▶ _Problem to work on_
In the copy, include every entry exactly but none of the pictures.

▶ _Given information_
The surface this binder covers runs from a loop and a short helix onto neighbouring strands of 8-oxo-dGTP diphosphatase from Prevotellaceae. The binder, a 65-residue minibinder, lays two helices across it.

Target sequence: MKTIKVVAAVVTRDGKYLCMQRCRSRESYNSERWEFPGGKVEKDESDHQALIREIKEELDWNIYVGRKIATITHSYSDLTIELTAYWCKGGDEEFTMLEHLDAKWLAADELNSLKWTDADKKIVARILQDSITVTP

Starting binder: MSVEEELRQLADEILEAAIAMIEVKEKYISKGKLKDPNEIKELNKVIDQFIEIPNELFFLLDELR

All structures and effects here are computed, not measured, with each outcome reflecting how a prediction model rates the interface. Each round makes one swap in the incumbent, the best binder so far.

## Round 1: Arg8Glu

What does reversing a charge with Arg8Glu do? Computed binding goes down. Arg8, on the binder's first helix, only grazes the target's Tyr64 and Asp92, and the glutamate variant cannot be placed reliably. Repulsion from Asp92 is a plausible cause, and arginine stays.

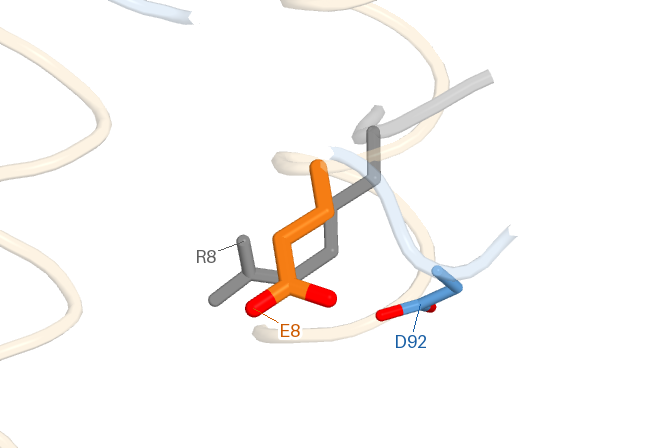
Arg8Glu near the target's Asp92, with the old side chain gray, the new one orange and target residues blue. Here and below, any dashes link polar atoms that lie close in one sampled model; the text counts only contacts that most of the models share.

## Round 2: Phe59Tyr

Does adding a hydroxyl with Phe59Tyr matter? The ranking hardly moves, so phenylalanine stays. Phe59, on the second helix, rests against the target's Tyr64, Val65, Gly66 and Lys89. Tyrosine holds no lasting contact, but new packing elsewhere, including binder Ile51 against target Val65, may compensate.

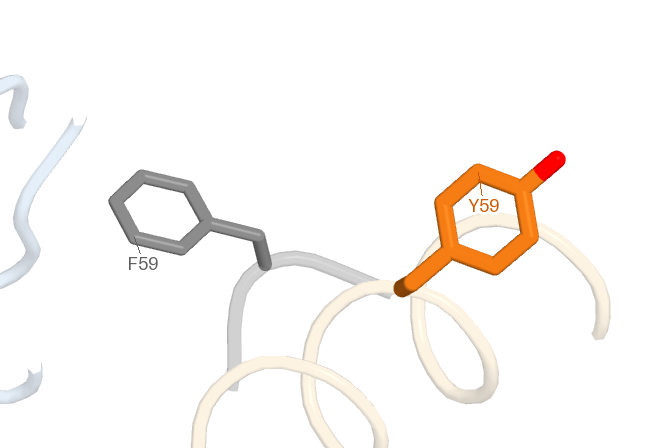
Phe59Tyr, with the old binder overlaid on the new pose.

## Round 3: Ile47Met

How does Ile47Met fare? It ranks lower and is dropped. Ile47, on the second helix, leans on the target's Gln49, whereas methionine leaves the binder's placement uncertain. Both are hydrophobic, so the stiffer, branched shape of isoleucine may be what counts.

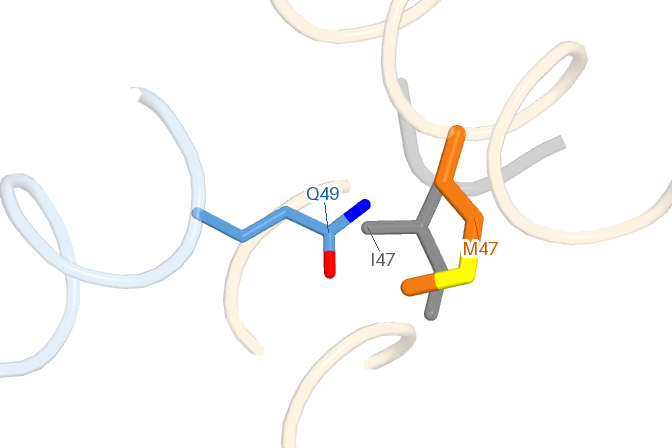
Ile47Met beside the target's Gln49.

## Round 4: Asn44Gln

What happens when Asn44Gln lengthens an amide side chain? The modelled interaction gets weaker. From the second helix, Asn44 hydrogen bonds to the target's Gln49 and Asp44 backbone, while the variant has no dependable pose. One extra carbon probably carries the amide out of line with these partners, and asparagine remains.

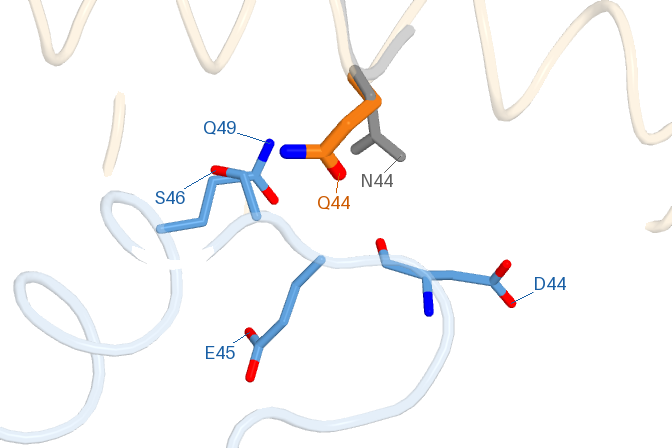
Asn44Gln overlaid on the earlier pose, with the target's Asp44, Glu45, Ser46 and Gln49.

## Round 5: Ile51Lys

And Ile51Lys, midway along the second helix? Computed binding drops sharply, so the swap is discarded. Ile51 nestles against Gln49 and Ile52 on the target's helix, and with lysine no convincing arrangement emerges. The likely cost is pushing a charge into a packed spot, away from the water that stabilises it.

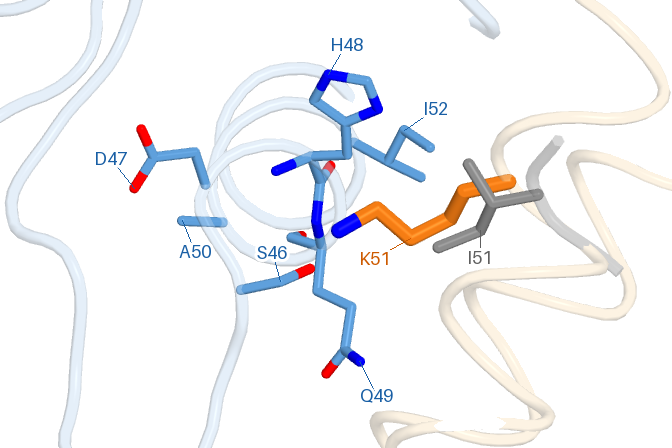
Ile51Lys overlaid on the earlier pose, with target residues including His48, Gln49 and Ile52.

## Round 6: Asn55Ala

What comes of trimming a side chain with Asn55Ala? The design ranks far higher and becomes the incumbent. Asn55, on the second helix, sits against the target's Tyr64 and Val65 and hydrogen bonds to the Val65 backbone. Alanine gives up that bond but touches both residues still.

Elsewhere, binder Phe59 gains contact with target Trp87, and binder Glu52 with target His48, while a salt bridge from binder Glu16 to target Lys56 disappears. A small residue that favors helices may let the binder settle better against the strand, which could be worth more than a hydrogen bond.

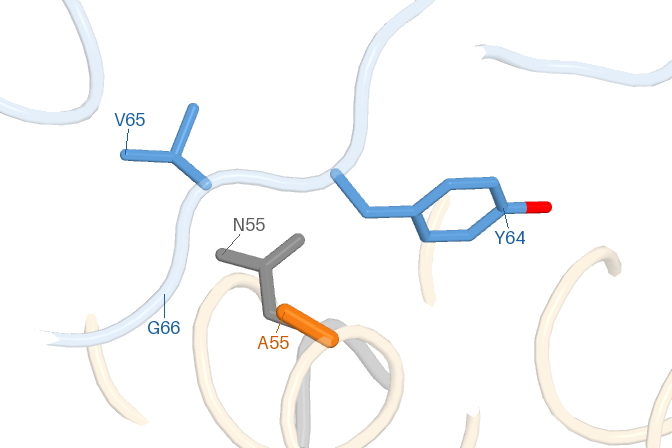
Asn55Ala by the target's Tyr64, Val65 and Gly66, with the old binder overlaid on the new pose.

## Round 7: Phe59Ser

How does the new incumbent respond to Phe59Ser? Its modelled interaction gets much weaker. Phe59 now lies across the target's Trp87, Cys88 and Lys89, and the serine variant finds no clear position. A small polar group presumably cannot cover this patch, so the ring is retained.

▶ _Task solution_
The surface this binder covers runs from a loop and a short helix onto neighbouring strands of 8-oxo-dGTP diphosphatase from Prevotellaceae. The binder, a 65-residue minibinder, lays two helices across it.

Target sequence: MKTIKVVAAVVTRDGKYLCMQRCRSRESYNSERWEFPGGKVEKDESDHQALIREIKEELDWNIYVGRKIATITHSYSDLTIELTAYWCKGGDEEFTMLEHLDAKWLAADELNSLKWTDADKKIVARILQDSITVTP

Starting binder: MSVEEELRQLADEILEAAIAMIEVKEKYISKGKLKDPNEIKELNKVIDQFIEIPNELFFLLDELR

All structures and effects here are computed, not measured, with each outcome reflecting how a prediction model rates the interface. Each round makes one swap in the incumbent, the best binder so far.

## Round 1: Arg8Glu

What does reversing a charge with Arg8Glu do? Computed binding goes down. Arg8, on the binder's first helix, only grazes the target's Tyr64 and Asp92, and the glutamate variant cannot be placed reliably. Repulsion from Asp92 is a plausible cause, and arginine stays.

Arg8Glu near the target's Asp92, with the old side chain gray, the new one orange and target residues blue. Here and below, any dashes link polar atoms that lie close in one sampled model; the text counts only contacts that most of the models share.

## Round 2: Phe59Tyr

Does adding a hydroxyl with Phe59Tyr matter? The ranking hardly moves, so phenylalanine stays. Phe59, on the second helix, rests against the target's Tyr64, Val65, Gly66 and Lys89. Tyrosine holds no lasting contact, but new packing elsewhere, including binder Ile51 against target Val65, may compensate.

Phe59Tyr, with the old binder overlaid on the new pose.

## Round 3: Ile47Met

How does Ile47Met fare? It ranks lower and is dropped. Ile47, on the second helix, leans on the target's Gln49, whereas methionine leaves the binder's placement uncertain. Both are hydrophobic, so the stiffer, branched shape of isoleucine may be what counts.

Ile47Met beside the target's Gln49.

## Round 4: Asn44Gln

What happens when Asn44Gln lengthens an amide side chain? The modelled interaction gets weaker. From the second helix, Asn44 hydrogen bonds to the target's Gln49 and Asp44 backbone, while the variant has no dependable pose. One extra carbon probably carries the amide out of line with these partners, and asparagine remains.

Asn44Gln overlaid on the earlier pose, with the target's Asp44, Glu45, Ser46 and Gln49.

## Round 5: Ile51Lys

And Ile51Lys, midway along the second helix? Computed binding drops sharply, so the swap is discarded. Ile51 nestles against Gln49 and Ile52 on the target's helix, and with lysine no convincing arrangement emerges. The likely cost is pushing a charge into a packed spot, away from the water that stabilises it.

Ile51Lys overlaid on the earlier pose, with target residues including His48, Gln49 and Ile52.

## Round 6: Asn55Ala

What comes of trimming a side chain with Asn55Ala? The design ranks far higher and becomes the incumbent. Asn55, on the second helix, sits against the target's Tyr64 and Val65 and hydrogen bonds to the Val65 backbone. Alanine gives up that bond but touches both residues still.

Elsewhere, binder Phe59 gains contact with target Trp87, and binder Glu52 with target His48, while a salt bridge from binder Glu16 to target Lys56 disappears. A small residue that favors helices may let the binder settle better against the strand, which could be worth more than a hydrogen bond.

Asn55Ala by the target's Tyr64, Val65 and Gly66, with the old binder overlaid on the new pose.

## Round 7: Phe59Ser

How does the new incumbent respond to Phe59Ser? Its modelled interaction gets much weaker. Phe59 now lies across the target's Trp87, Cys88 and Lys89, and the serine variant finds no clear position. A small polar group presumably cannot cover this patch, so the ring is retained.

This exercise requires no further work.